Beiträge von hreith

    750W an 2 Ohm entsprechen einer Spannung von 39Veff.
    Das ist die gleiche Spannung, die sich
    bei 375W an 4 Ohm oder
    bei 180W an 8 Ohm oder
    bei 90W ab 16 Ohm einstellt.


    PA-Verstärker hoher Leistung sind oft darauf ausgelegt, dass sie mehrere dynamische Lautsprecher in Parallelschaltung antreiben könnten. Ein ESL hat aber eine ganz andere Impedanz - er ist in weiten Bereichen wesentlich hochohmiger als ein dynamischer Lautsprecher. Lediglich im Hochtonbereich werden ESL gerne niederohmig. Dort ist aber die Signalspannung bei Musik wesentlich kleiner.


    Was für den ESL und den Übertrager zählt ist vor allem die Spannung. 39Veff können auch von manch Röhrengeräten geliefert werden sofern die Last hochohmig genug ist - und genau das ist bei ESL eben oft der Fall.

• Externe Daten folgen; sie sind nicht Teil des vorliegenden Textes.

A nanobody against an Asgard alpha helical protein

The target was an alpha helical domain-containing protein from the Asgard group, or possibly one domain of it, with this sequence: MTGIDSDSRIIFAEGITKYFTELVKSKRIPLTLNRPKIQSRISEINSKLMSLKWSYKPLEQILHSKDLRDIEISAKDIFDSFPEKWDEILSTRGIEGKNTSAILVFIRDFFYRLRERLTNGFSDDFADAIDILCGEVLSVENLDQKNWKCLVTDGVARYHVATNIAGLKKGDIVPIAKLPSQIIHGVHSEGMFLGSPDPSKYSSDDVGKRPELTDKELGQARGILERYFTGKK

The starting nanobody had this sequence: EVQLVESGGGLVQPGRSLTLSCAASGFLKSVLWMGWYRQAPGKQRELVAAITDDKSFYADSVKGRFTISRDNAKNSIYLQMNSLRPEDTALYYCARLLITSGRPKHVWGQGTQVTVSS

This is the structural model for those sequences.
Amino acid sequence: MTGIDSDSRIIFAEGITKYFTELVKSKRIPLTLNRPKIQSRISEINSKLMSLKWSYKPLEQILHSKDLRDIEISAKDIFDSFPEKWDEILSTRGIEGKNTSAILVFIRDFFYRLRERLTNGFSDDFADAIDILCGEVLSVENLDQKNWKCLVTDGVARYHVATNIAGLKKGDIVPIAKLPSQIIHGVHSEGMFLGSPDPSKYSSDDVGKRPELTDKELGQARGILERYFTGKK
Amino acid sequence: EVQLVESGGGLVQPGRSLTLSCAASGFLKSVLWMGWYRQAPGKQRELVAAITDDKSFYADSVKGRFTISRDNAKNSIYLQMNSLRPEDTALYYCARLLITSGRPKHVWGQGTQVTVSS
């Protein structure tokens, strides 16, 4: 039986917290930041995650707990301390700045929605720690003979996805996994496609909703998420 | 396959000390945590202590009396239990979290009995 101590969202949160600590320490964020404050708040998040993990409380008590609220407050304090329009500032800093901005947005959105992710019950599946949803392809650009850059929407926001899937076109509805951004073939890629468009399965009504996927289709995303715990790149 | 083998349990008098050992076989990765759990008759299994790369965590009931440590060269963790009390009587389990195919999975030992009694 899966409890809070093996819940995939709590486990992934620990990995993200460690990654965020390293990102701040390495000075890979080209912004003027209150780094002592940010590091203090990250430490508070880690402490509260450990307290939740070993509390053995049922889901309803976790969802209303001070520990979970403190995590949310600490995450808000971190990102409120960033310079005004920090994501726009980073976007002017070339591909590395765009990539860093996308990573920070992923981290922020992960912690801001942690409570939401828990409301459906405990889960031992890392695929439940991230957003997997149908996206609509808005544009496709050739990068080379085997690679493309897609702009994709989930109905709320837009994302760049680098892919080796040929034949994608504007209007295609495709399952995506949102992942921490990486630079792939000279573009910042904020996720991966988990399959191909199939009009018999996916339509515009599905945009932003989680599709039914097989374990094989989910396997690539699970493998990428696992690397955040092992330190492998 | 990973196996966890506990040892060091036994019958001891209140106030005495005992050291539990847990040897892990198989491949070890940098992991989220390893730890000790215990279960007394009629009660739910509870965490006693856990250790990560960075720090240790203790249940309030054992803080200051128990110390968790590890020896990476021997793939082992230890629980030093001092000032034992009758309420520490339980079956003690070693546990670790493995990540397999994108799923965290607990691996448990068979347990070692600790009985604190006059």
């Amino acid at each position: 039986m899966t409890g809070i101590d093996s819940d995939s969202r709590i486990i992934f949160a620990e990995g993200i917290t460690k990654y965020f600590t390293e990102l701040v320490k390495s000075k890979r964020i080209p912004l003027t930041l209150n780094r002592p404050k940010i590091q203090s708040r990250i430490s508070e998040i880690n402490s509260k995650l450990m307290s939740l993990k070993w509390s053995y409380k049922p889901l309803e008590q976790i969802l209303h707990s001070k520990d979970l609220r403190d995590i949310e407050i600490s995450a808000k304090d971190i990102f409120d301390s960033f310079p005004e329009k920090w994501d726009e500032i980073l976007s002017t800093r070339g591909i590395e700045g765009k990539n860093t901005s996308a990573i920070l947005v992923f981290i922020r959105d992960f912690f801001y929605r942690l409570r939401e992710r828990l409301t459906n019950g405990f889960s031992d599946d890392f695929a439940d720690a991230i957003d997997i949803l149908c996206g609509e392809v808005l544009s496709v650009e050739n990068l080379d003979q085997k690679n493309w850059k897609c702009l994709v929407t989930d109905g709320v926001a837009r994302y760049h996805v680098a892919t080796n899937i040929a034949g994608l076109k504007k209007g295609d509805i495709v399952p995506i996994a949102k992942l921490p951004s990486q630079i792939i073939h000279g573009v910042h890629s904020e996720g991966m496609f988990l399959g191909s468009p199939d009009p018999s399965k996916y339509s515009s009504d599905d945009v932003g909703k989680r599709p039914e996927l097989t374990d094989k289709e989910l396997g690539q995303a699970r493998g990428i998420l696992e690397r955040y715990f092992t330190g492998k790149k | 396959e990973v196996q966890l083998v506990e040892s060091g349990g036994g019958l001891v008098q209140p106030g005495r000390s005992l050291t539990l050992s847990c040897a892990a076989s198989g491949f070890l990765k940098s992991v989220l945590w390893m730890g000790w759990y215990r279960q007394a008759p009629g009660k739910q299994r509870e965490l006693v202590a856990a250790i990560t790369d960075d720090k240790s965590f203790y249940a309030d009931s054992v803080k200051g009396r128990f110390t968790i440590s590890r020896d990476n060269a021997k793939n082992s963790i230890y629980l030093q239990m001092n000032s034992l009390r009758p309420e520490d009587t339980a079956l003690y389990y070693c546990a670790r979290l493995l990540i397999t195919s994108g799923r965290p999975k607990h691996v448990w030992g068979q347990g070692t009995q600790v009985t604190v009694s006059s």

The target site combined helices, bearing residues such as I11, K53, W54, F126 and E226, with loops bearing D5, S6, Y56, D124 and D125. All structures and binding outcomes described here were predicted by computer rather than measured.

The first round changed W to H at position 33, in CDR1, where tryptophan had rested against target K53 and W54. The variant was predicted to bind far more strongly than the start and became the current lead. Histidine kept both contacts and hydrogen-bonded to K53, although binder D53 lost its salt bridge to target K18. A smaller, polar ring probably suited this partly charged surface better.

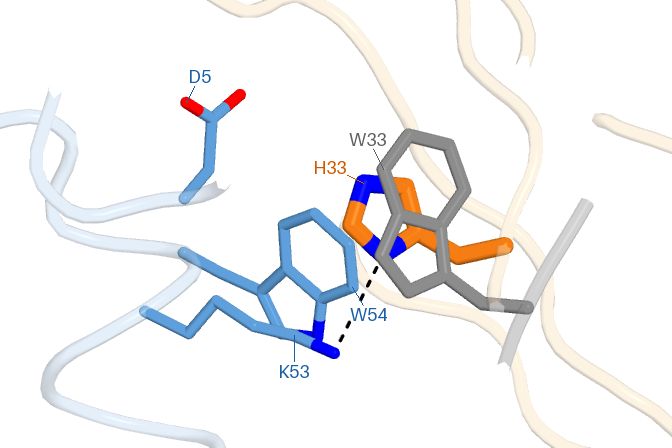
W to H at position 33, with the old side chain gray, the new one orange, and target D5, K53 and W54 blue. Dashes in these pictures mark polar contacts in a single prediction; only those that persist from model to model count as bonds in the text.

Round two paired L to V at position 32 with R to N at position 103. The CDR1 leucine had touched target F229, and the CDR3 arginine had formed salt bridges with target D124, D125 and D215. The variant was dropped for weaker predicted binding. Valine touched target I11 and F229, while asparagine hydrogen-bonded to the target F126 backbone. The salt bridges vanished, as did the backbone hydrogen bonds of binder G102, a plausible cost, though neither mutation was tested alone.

    Setzen wir mal einen 1:80-Übertrager an, dann erzeugen die 39Veff am Ausgang eine Spannung von 3kVeff entsprechend 4,4kV in der Spitze. Das ist jetzt nicht ungewöhnlich.
    ESL werden wohl gerne so ausgelegt, dass sie mit einer Polspannung von 3-5kV betrieben werden und dass auch der Übertrager diese 3-5kV aushält. Wird die Spannung noch höher, dann sättigt die Luft zwischen den Statoren, es kommt zu Überschlägen.
    So gesehen liegen alle Werte voll im Rahmen des üblichen.

    Hi Klausi ,


    was unterscheidet bei so einem Lautsprecher den zum Test gegebenen Prototypen von einer vermeindlichen Serie?
    Nach meiner Ansicht kann es nicht viel sein. Die wichtigen Dinge wie die Technik, die Panelgröße, die Panelart ... werden kaum grundlegent verändert. Eher so Dinge wie Verarbeitungsqualität, Lackierung, Anschlüsse, Füße ....
    Von daher sehe ich keinen Grund, warum so ein vom Hersteller zur Verfügung gestelltes Vorserienmuster wesentlich anders sein sollte als die Serie. Nach meiner Erinnerung waren die Messwerte so weit weg von einem verkaufsfähigen Ergebnis dass man nur einen kompletten Neustart machen kann.

    Hi Händchen,


    um mal von der Polspannung wegzukommen möchte ich nochmal auf die Abstrahlung, die Öffnungsfläche und den Klirr eingehen.
    Bei einem Blechesl hat man ja das Problem, dass
    - man das Blech benötigt um den Antrieb zu machen
    - die Löcher benötigt damit der Schall raus kann
    Und wenn ich das recht in Erinnerung habe, dann hat man wohl üblicherweise einen Blechanteil von sagen wir mal 40%, dann noch 40% Loch und die anderen 20% gehen für die Isolierung drauf. Die Löcher macht man so klein und eng, dass es auch am oberen Übertragungsende noch keine wesentlichen Deformierungen der Folie oder Resonanzerscheinungen der Lochstruktur gibt.
    Wenn die Bleche versetzt sind, dann gibts wohl höheren Klirr als bei guter Deckung.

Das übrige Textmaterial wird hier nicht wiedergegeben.